------ Recorded information

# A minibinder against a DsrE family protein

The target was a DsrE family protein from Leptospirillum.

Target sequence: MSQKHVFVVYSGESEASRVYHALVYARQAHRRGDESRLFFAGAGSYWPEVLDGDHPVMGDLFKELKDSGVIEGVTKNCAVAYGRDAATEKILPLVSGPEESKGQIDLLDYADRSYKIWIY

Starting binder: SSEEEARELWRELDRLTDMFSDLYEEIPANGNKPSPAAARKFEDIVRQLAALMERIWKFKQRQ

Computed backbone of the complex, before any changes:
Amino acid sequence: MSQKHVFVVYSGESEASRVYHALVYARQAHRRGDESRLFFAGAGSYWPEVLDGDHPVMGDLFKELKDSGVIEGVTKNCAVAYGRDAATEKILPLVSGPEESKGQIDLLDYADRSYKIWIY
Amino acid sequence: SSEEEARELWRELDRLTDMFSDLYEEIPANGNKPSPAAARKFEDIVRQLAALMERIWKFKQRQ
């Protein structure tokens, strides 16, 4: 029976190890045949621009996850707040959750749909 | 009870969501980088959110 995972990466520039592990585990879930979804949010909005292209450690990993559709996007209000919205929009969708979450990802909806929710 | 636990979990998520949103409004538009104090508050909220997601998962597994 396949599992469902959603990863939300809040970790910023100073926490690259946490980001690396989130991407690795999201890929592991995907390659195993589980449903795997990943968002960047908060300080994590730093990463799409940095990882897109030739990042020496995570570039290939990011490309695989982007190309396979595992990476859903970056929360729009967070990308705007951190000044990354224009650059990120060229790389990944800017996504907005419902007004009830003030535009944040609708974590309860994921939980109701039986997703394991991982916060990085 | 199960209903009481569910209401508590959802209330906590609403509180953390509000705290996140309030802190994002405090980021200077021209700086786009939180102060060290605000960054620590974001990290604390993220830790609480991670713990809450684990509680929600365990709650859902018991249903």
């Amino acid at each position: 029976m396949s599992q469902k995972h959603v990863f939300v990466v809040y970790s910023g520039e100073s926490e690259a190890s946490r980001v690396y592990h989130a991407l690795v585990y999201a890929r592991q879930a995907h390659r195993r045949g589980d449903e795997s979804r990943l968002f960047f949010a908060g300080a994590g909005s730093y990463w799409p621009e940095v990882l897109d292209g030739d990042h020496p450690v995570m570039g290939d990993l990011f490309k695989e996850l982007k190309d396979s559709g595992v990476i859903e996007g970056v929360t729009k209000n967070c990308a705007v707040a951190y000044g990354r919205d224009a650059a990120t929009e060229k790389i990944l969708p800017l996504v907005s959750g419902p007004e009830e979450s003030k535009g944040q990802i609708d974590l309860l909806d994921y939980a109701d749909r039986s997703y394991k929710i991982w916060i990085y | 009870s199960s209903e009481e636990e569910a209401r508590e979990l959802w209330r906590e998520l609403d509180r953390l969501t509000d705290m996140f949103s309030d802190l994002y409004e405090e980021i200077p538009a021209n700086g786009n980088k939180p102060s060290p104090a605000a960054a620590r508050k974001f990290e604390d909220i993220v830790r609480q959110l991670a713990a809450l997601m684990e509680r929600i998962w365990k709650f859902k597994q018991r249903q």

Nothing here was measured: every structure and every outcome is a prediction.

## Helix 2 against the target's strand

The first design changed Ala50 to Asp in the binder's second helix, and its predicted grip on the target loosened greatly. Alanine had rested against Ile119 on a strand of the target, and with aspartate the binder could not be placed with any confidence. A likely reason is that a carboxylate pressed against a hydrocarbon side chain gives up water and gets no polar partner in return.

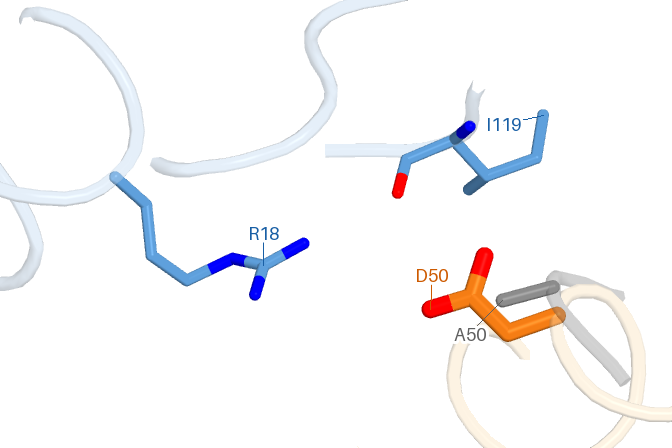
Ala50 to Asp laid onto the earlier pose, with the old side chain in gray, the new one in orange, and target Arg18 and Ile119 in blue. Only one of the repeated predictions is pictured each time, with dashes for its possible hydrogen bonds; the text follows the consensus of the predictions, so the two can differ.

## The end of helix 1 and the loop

------------

▶ _Task objective_:
I'd like every record printed exactly, with the pictures left out.

▶ _Written answer_:
# A minibinder against a DsrE family protein

The target was a DsrE family protein from Leptospirillum.

Target sequence: MSQKHVFVVYSGESEASRVYHALVYARQAHRRGDESRLFFAGAGSYWPEVLDGDHPVMGDLFKELKDSGVIEGVTKNCAVAYGRDAATEKILPLVSGPEESKGQIDLLDYADRSYKIWIY

Starting binder: SSEEEARELWRELDRLTDMFSDLYEEIPANGNKPSPAAARKFEDIVRQLAALMERIWKFKQRQ

Computed backbone of the complex, before any changes:
Amino acid sequence: MSQKHVFVVYSGESEASRVYHALVYARQAHRRGDESRLFFAGAGSYWPEVLDGDHPVMGDLFKELKDSGVIEGVTKNCAVAYGRDAATEKILPLVSGPEESKGQIDLLDYADRSYKIWIY
Amino acid sequence: SSEEEARELWRELDRLTDMFSDLYEEIPANGNKPSPAAARKFEDIVRQLAALMERIWKFKQRQ
């Protein structure tokens, strides 16, 4: 029976190890045949621009996850707040959750749909 | 009870969501980088959110 995972990466520039592990585990879930979804949010909005292209450690990993559709996007209000919205929009969708979450990802909806929710 | 636990979990998520949103409004538009104090508050909220997601998962597994 396949599992469902959603990863939300809040970790910023100073926490690259946490980001690396989130991407690795999201890929592991995907390659195993589980449903795997990943968002960047908060300080994590730093990463799409940095990882897109030739990042020496995570570039290939990011490309695989982007190309396979595992990476859903970056929360729009967070990308705007951190000044990354224009650059990120060229790389990944800017996504907005419902007004009830003030535009944040609708974590309860994921939980109701039986997703394991991982916060990085 | 199960209903009481569910209401508590959802209330906590609403509180953390509000705290996140309030802190994002405090980021200077021209700086786009939180102060060290605000960054620590974001990290604390993220830790609480991670713990809450684990509680929600365990709650859902018991249903």
């Amino acid at each position: 029976m396949s599992q469902k995972h959603v990863f939300v990466v809040y970790s910023g520039e100073s926490e690259a190890s946490r980001v690396y592990h989130a991407l690795v585990y999201a890929r592991q879930a995907h390659r195993r045949g589980d449903e795997s979804r990943l968002f960047f949010a908060g300080a994590g909005s730093y990463w799409p621009e940095v990882l897109d292209g030739d990042h020496p450690v995570m570039g290939d990993l990011f490309k695989e996850l982007k190309d396979s559709g595992v990476i859903e996007g970056v929360t729009k209000n967070c990308a705007v707040a951190y000044g990354r919205d224009a650059a990120t929009e060229k790389i990944l969708p800017l996504v907005s959750g419902p007004e009830e979450s003030k535009g944040q990802i609708d974590l309860l909806d994921y939980a109701d749909r039986s997703y394991k929710i991982w916060i990085y | 009870s199960s209903e009481e636990e569910a209401r508590e979990l959802w209330r906590e998520l609403d509180r953390l969501t509000d705290m996140f949103s309030d802190l994002y409004e405090e980021i200077p538009a021209n700086g786009n980088k939180p102060s060290p104090a605000a960054a620590r508050k974001f990290e604390d909220i993220v830790r609480q959110l991670a713990a809450l997601m684990e509680r929600i998962w365990k709650f859902k597994q018991r249903q």

Nothing here was measured: every structure and every outcome is a prediction.

## Helix 2 against the target's strand

The first design changed Ala50 to Asp in the binder's second helix, and its predicted grip on the target loosened greatly. Alanine had rested against Ile119 on a strand of the target, and with aspartate the binder could not be placed with any confidence. A likely reason is that a carboxylate pressed against a hydrocarbon side chain gives up water and gets no polar partner in return.

Ala50 to Asp laid onto the earlier pose, with the old side chain in gray, the new one in orange, and target Arg18 and Ile119 in blue. Only one of the repeated predictions is pictured each time, with dashes for its possible hydrogen bonds; the text follows the consensus of the predictions, so the two can differ.

## The end of helix 1 and the loop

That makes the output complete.